TASK DESCRIPTION | Across the whole listing, copy out every line that includes the string "structure".

SUPPLIED RECORDS |
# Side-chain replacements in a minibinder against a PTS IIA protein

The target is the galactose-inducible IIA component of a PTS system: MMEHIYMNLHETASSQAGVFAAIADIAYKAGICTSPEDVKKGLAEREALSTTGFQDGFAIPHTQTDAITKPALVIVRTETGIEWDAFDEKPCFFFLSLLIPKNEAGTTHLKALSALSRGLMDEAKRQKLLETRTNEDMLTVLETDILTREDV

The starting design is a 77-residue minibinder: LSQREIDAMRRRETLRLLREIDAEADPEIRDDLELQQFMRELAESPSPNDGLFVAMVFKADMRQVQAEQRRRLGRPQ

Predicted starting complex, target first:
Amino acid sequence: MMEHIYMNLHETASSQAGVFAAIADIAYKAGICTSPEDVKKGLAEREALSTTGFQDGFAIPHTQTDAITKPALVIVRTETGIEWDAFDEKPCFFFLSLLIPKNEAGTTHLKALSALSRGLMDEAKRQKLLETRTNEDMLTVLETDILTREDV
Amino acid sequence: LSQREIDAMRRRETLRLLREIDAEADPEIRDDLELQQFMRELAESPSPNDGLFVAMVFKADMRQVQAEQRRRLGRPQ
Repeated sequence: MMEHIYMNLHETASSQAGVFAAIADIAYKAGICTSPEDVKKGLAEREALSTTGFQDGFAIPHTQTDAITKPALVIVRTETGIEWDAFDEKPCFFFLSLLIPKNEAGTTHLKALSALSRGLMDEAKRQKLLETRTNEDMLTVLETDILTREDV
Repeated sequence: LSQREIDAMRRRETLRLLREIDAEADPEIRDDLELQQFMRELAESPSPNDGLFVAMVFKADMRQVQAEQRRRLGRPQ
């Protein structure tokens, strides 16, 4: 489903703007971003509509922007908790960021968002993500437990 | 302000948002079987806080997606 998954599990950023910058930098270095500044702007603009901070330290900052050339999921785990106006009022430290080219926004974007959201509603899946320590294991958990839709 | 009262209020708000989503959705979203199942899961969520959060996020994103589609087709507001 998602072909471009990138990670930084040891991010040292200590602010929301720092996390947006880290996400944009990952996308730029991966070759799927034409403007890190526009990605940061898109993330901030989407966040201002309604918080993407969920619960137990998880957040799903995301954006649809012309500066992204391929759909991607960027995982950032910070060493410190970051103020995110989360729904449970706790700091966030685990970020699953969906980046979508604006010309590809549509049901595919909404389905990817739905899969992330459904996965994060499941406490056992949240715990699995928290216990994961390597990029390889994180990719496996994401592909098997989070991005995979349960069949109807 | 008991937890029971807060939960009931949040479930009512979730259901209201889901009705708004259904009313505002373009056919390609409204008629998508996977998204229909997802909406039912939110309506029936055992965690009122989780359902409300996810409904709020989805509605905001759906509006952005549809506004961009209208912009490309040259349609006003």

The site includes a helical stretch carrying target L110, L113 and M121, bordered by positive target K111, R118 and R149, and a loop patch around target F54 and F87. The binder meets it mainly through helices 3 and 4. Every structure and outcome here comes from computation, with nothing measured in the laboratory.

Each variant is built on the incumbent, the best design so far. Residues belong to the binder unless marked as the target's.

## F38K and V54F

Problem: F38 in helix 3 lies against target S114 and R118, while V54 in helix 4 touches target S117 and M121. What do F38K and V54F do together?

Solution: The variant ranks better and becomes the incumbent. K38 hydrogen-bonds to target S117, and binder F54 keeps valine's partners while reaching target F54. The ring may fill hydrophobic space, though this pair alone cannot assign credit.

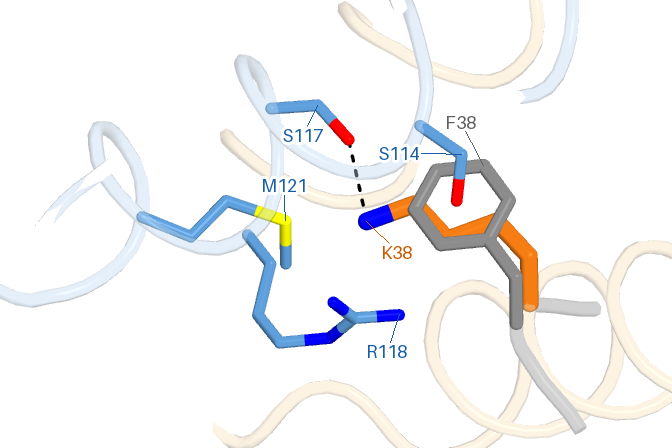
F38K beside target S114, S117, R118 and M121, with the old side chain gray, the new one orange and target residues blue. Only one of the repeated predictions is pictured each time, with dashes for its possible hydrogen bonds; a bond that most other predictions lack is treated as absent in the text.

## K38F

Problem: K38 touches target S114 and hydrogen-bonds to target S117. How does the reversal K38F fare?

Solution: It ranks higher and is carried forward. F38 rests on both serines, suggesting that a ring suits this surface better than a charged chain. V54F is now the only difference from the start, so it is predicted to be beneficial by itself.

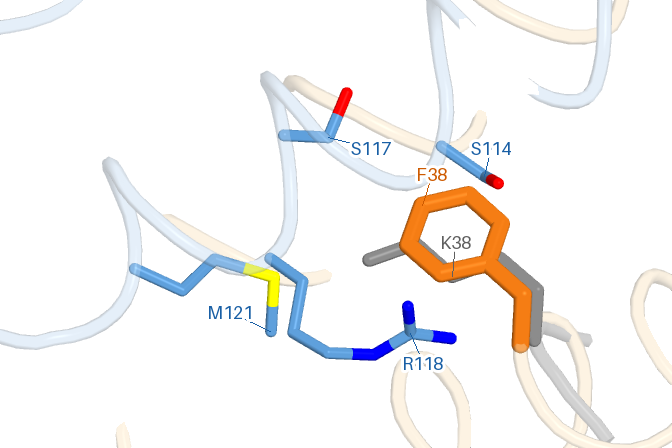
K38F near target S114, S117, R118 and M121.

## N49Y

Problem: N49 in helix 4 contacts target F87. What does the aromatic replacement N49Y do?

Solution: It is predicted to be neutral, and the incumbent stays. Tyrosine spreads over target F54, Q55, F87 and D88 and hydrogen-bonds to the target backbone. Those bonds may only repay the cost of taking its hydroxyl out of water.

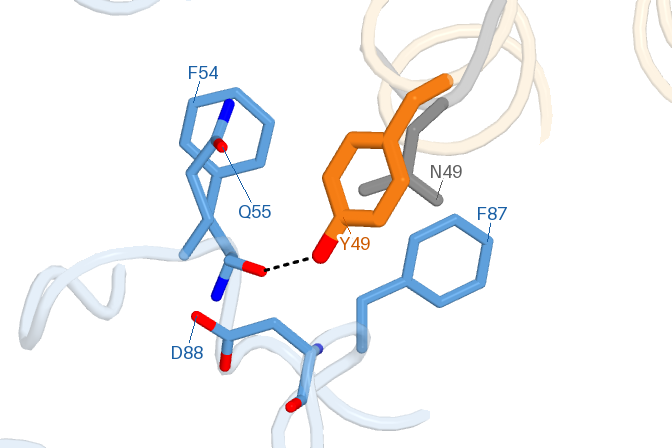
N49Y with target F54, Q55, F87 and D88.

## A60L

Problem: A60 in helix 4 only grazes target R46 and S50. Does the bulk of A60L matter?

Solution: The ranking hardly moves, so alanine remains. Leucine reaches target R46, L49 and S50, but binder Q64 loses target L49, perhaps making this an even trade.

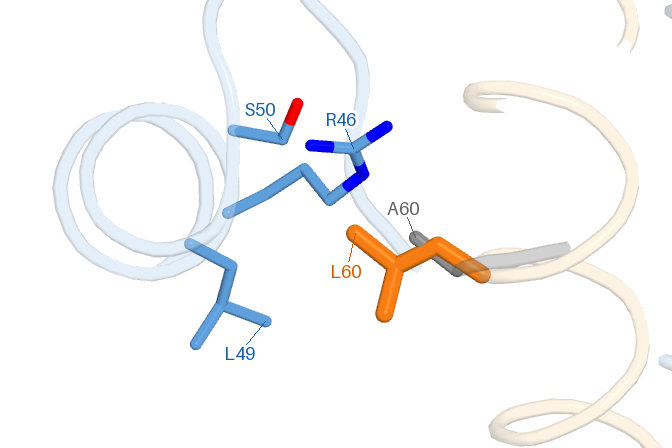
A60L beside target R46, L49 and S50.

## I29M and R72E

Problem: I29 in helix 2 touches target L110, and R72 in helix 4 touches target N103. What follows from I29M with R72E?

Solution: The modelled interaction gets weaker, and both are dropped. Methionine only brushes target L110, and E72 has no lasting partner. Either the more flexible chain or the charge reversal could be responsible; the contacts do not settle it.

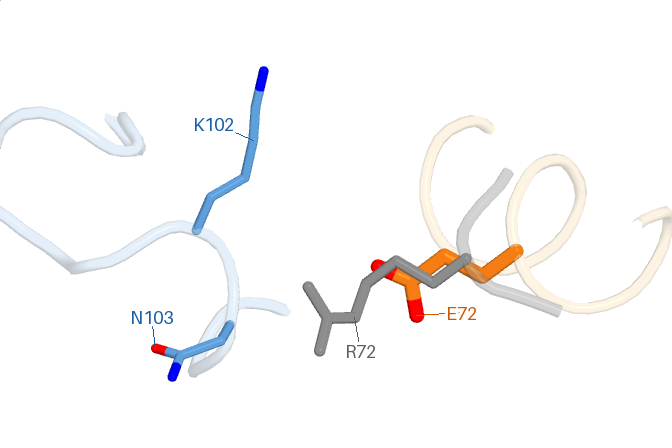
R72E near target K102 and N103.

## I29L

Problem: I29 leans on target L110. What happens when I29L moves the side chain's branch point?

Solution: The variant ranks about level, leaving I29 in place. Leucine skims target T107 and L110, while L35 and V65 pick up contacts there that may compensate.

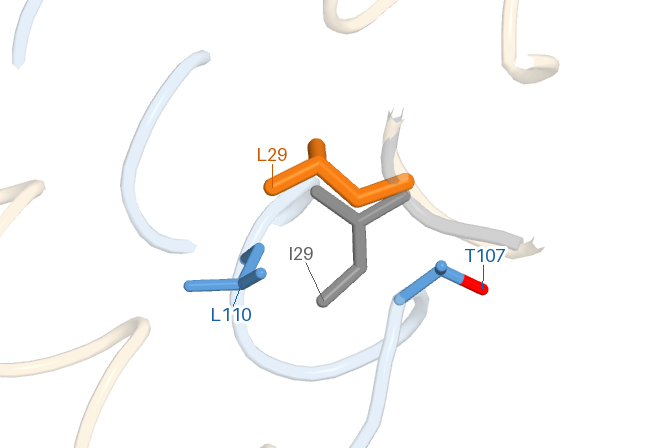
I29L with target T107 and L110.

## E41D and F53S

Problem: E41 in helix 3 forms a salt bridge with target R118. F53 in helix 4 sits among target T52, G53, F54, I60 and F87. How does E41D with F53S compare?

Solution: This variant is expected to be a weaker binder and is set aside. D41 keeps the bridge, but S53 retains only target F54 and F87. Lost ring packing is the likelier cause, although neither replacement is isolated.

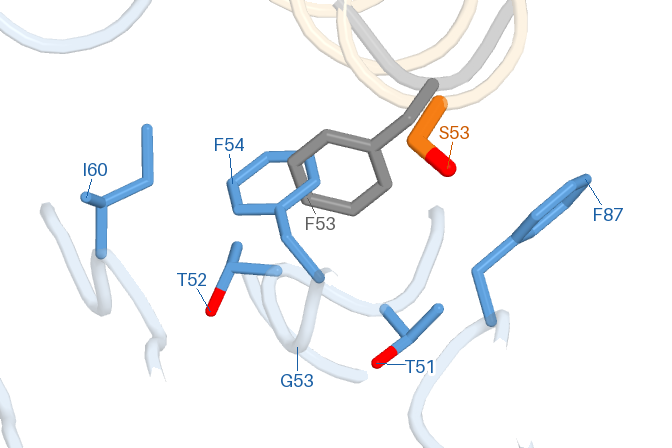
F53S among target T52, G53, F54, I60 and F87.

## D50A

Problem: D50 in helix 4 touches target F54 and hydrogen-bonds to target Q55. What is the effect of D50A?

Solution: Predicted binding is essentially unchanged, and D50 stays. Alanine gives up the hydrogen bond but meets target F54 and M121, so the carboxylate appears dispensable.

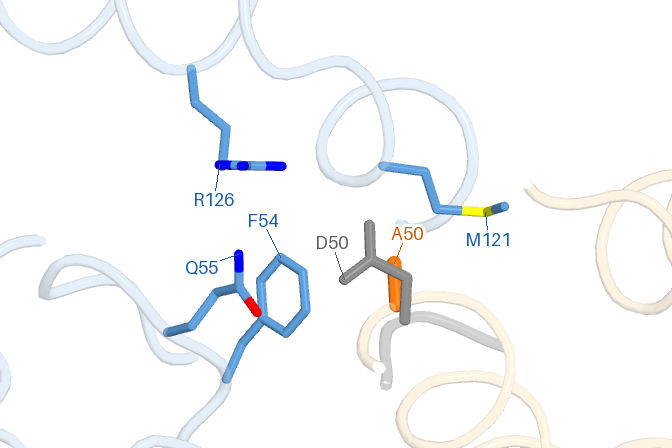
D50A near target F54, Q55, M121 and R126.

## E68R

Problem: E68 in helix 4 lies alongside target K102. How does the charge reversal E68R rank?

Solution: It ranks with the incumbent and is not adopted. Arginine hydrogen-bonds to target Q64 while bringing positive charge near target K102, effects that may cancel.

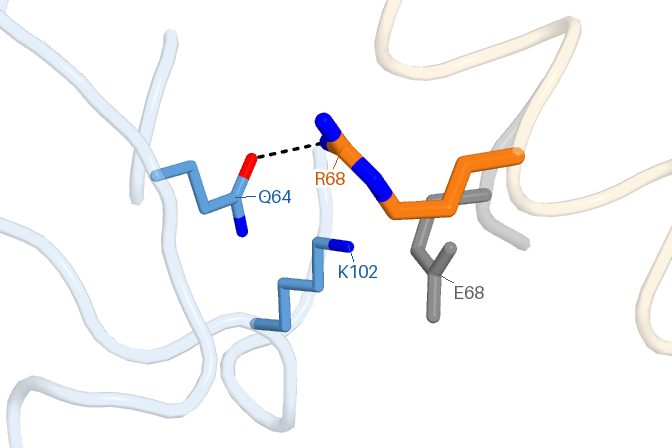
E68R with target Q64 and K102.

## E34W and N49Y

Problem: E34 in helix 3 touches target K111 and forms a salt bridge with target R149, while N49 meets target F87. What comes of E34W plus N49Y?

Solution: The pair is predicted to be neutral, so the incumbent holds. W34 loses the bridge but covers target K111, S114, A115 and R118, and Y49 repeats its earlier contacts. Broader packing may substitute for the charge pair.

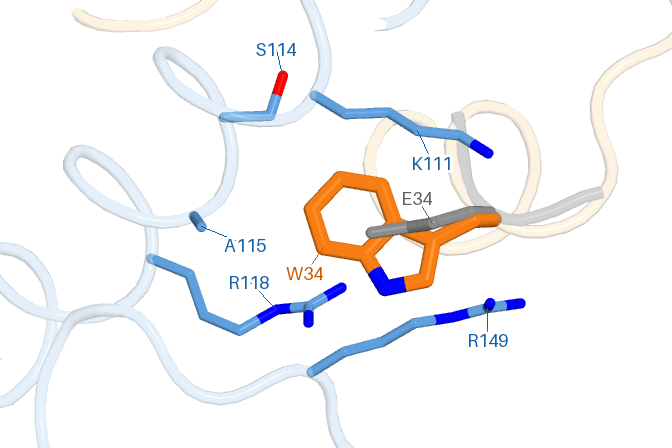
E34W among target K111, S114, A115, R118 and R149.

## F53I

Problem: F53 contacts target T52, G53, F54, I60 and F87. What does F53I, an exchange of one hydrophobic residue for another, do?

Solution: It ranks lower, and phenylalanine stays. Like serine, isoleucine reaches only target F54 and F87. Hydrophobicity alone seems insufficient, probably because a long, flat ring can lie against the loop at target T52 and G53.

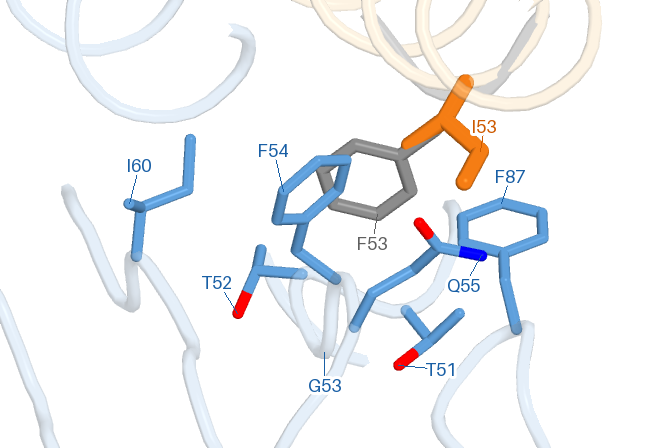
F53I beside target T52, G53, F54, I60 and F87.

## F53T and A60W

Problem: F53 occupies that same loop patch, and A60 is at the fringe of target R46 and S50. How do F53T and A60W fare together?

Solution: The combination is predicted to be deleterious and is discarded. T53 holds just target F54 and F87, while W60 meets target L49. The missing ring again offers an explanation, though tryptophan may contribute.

EXERCISE ANSWER |
């Protein structure tokens, strides 16, 4: 489903703007971003509509922007908790960021968002993500437990 | 302000948002079987806080997606 998954599990950023910058930098270095500044702007603009901070330290900052050339999921785990106006009022430290080219926004974007959201509603899946320590294991958990839709 | 009262209020708000989503959705979203199942899961969520959060996020994103589609087709507001 998602072909471009990138990670930084040891991010040292200590602010929301720092996390947006880290996400944009990952996308730029991966070759799927034409403007890190526009990605940061898109993330901030989407966040201002309604918080993407969920619960137990998880957040799903995301954006649809012309500066992204391929759909991607960027995982950032910070060493410190970051103020995110989360729904449970706790700091966030685990970020699953969906980046979508604006010309590809549509049901595919909404389905990817739905899969992330459904996965994060499941406490056992949240715990699995928290216990994961390597990029390889994180990719496996994401592909098997989070991005995979349960069949109807 | 008991937890029971807060939960009931949040479930009512979730259901209201889901009705708004259904009313505002373009056919390609409204008629998508996977998204229909997802909406039912939110309506029936055992965690009122989780359902409300996810409904709020989805509605905001759906509006952005549809506004961009209208912009490309040259349609006003």
The site includes a helical stretch carrying target L110, L113 and M121, bordered by positive target K111, R118 and R149, and a loop patch around target F54 and F87. The binder meets it mainly through helices 3 and 4. Every structure and outcome here comes from computation, with nothing measured in the laboratory.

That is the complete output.